蔡律 原创 | 2018-09-17 21:40 | 收藏 | 投票

  次贷危机再回首:稳步推进我国金融业综合经营

  作者:俞勇

  文论荐读:《次贷危机再回首:稳步推进我国金融业综合经营》
是金融家俞勇对当前热门和金融的前沿研究,刊于《中国金融》2018年第18期。金融家俞勇先生先后在美国摩根大通银行、美国运通公司等从事新资本协议、战略规划、风险管理、金融衍生品交易与定价模型、金融信息安全等工作,曾任职于恒丰银行总行首席风险官、平安银行总行风险管理部兼新资本协议办公室总经理、中国银行业监督管理委员会监管二部,参与起草《商业银行资本充足率管理办法》等中国银行业监管法规文件。难能可贵的是,俞勇先生把国际前沿金融理念与中国国情相结合,提出的许多金融监管和风险管控的真知灼见。

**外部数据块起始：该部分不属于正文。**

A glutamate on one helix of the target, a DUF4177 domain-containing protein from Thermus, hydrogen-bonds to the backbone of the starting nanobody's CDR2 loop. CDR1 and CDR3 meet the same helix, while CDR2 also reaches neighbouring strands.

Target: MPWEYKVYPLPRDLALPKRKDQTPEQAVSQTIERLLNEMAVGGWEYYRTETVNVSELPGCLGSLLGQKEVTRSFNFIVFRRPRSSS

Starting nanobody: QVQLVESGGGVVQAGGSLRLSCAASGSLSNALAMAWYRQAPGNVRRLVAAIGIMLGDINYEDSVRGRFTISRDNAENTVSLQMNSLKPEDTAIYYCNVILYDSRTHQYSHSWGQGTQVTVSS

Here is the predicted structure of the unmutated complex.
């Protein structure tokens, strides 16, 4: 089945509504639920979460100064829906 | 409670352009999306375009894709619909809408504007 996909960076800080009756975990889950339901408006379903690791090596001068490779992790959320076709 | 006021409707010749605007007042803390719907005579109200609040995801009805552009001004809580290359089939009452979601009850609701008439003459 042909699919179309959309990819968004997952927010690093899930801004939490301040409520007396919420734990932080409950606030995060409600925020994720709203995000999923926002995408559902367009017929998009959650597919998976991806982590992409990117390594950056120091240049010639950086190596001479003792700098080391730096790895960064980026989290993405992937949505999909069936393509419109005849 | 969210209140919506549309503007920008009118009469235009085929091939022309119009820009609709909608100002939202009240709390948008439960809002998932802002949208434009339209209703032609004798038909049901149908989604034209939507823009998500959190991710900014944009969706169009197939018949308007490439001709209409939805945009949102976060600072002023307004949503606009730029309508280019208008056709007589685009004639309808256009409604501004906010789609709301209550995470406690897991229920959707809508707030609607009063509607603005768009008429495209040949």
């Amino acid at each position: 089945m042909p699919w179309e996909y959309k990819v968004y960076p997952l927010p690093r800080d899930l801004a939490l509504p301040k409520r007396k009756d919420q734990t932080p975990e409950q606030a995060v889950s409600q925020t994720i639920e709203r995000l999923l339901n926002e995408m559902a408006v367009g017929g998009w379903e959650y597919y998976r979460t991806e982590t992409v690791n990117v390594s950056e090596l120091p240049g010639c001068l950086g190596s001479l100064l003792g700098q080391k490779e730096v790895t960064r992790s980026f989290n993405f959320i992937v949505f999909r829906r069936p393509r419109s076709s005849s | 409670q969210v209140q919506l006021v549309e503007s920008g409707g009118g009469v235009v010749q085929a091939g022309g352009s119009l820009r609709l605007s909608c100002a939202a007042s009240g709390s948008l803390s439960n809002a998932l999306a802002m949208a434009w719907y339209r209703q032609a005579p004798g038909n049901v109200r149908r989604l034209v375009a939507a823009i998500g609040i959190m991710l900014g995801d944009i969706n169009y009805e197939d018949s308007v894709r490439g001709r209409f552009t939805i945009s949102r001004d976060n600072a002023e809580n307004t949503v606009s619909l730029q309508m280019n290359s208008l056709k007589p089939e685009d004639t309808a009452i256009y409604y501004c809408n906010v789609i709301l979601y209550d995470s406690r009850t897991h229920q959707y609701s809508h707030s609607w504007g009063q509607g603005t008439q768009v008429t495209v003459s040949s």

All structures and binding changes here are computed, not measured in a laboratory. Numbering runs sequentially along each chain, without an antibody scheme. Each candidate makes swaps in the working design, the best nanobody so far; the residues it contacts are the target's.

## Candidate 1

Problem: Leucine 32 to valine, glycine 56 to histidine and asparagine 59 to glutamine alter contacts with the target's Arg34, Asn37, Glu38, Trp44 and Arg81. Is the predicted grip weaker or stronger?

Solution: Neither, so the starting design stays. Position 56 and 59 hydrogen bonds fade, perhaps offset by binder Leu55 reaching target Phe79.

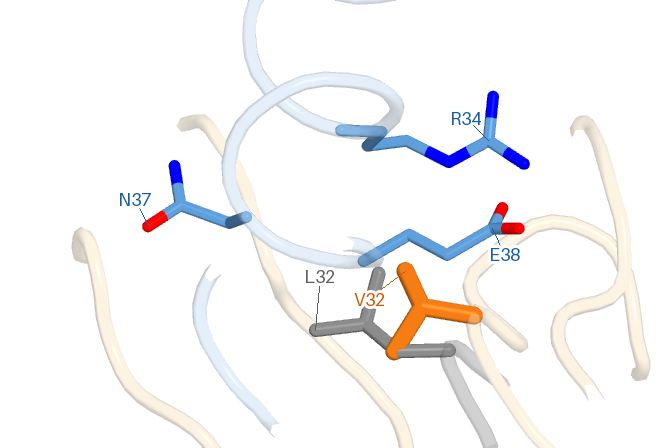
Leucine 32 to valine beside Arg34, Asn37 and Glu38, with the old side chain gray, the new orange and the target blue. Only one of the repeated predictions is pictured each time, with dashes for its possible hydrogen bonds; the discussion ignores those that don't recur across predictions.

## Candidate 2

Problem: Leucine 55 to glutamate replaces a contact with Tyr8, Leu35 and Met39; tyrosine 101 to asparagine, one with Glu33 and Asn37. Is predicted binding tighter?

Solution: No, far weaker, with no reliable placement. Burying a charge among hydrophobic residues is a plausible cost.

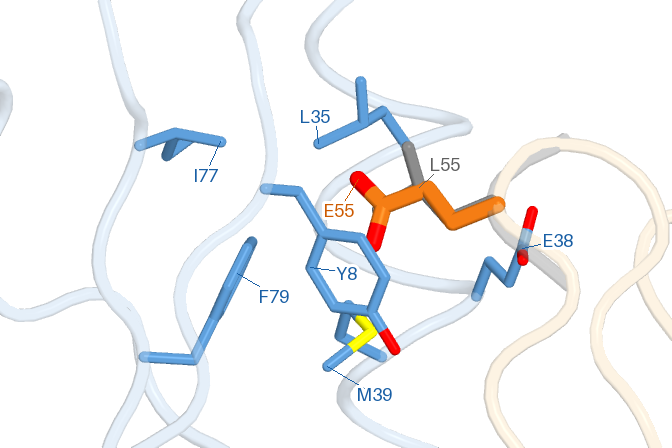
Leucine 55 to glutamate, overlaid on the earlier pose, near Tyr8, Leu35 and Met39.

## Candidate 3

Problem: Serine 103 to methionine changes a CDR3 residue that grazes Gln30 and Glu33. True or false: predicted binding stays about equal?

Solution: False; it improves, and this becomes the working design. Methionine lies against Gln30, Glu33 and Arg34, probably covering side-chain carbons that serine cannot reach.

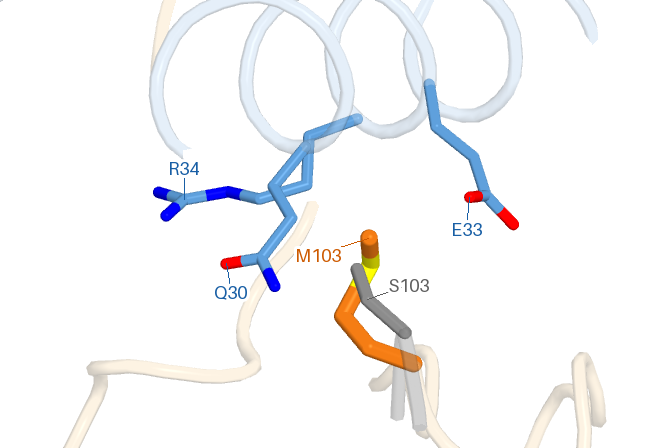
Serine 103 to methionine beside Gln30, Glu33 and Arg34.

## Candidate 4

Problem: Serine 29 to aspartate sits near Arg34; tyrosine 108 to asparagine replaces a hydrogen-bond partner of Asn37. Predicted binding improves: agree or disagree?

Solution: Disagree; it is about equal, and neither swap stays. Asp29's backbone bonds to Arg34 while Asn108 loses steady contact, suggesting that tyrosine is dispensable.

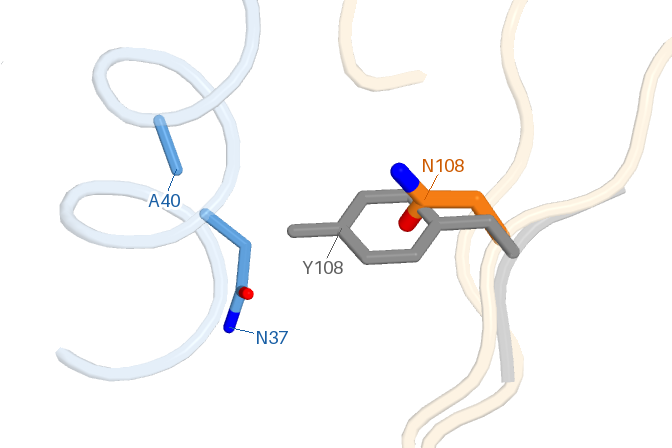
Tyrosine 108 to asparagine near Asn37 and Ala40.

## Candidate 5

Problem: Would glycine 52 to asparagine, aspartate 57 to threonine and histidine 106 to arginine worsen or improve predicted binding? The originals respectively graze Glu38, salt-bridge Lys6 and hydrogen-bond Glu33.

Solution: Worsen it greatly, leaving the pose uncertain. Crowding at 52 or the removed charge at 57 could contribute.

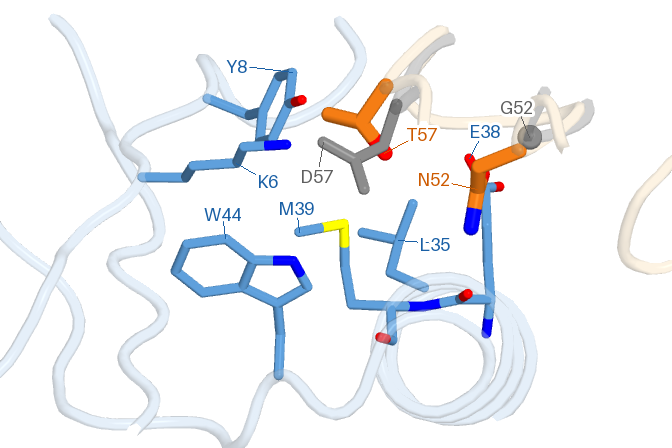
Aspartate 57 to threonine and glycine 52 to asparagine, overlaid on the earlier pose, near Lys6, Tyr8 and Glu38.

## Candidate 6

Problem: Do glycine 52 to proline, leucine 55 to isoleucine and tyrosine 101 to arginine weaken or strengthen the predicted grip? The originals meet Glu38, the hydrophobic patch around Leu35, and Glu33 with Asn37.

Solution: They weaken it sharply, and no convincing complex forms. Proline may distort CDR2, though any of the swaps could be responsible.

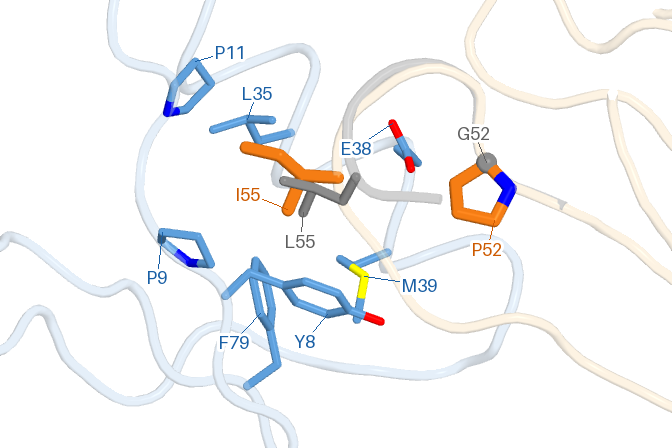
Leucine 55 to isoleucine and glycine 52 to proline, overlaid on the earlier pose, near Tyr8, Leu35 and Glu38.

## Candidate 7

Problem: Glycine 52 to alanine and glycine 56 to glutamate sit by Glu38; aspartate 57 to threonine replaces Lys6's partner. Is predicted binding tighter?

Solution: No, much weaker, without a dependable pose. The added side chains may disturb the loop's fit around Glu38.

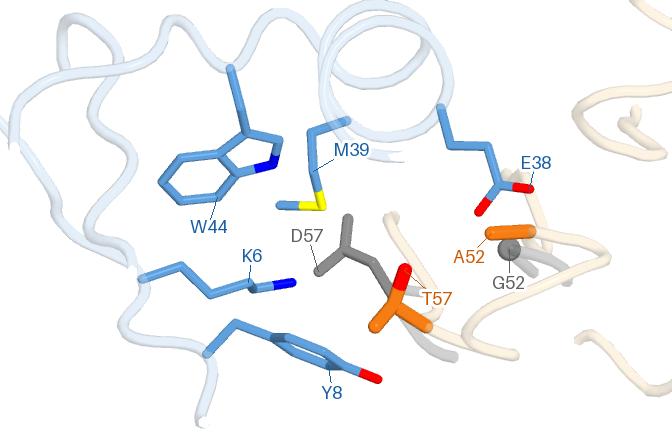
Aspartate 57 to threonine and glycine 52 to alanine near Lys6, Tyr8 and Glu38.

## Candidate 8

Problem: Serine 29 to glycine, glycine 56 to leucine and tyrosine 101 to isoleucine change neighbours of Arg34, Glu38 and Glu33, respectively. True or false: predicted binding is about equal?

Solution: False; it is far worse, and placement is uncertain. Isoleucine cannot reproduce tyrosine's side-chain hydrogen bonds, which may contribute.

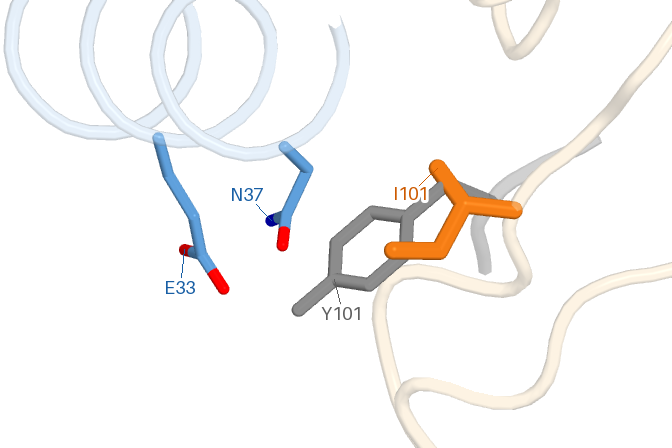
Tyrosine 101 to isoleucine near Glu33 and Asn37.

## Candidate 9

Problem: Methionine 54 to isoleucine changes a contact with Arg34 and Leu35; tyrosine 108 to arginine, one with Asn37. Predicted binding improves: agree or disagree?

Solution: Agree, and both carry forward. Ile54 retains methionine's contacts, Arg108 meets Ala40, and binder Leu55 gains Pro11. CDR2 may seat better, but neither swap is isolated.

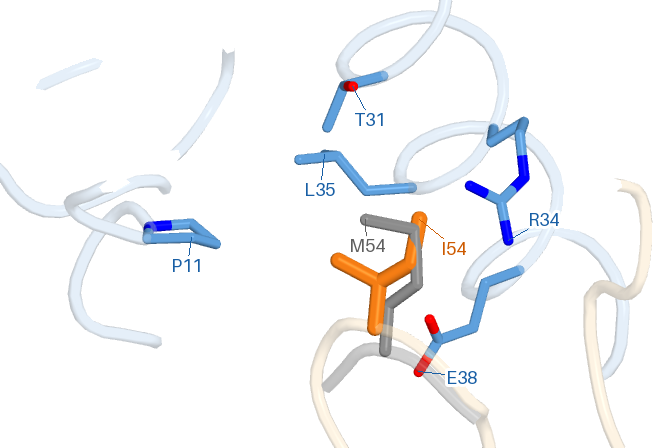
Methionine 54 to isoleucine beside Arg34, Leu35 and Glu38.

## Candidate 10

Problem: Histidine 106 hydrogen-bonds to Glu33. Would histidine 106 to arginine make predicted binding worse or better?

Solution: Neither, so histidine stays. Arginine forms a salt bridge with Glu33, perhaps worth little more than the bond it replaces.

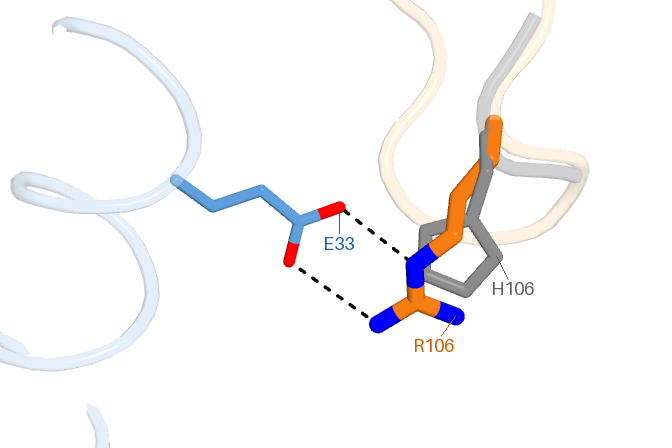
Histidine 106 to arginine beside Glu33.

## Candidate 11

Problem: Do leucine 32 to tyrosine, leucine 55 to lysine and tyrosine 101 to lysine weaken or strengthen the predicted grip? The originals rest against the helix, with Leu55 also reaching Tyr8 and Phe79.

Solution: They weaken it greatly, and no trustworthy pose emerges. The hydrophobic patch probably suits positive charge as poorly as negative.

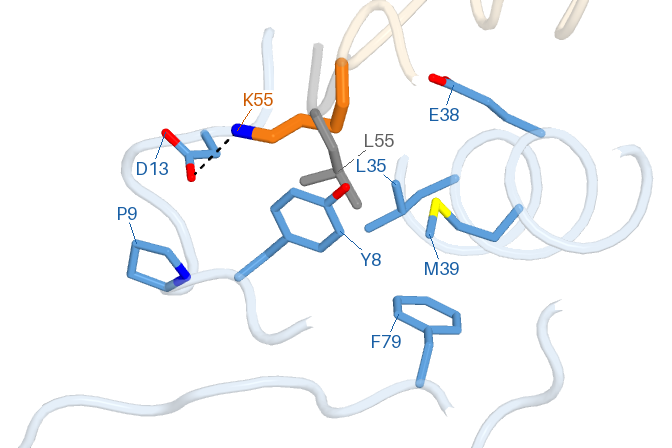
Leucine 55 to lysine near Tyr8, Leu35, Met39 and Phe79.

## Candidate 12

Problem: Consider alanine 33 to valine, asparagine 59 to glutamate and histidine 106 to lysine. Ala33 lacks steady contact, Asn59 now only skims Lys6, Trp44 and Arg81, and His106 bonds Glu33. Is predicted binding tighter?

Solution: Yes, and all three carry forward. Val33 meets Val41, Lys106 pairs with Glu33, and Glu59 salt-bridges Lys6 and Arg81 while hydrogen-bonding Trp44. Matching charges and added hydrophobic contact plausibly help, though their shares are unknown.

  这篇文论表达的是:当前正面临机遇和挑战并存的局面。一方面,供给侧结构性改革加速推动产业转型升级,实体经济对金融服务的需求更加综合化;全社会居民财富快速增长,家庭对以金融资产配置为核心的财富管理需求日益多元化。综合性的金融需求必然催生综合性的金融供给,这从根本上决定了我国金融业经营模式从分业向综合转变的长期趋势。另一方面,随着我国金融领域改革开放的深入推进,防范化解金融风险成为重要的攻坚任务,一些以综合经营为名,行监管套利之实的违法违规行为正在得到整顿,与金融业综合经营相关的风险得到了更多的关注,也出现了类似综合经营导致次贷危机爆发的观点。在当前国内外宏观经济金融形势复杂多变、多重风险叠加的背景下,首先需要在理论上厘清综合经营与次贷危机的关系,才能在现实中稳步推动对我国金融业综合经营路径的探索。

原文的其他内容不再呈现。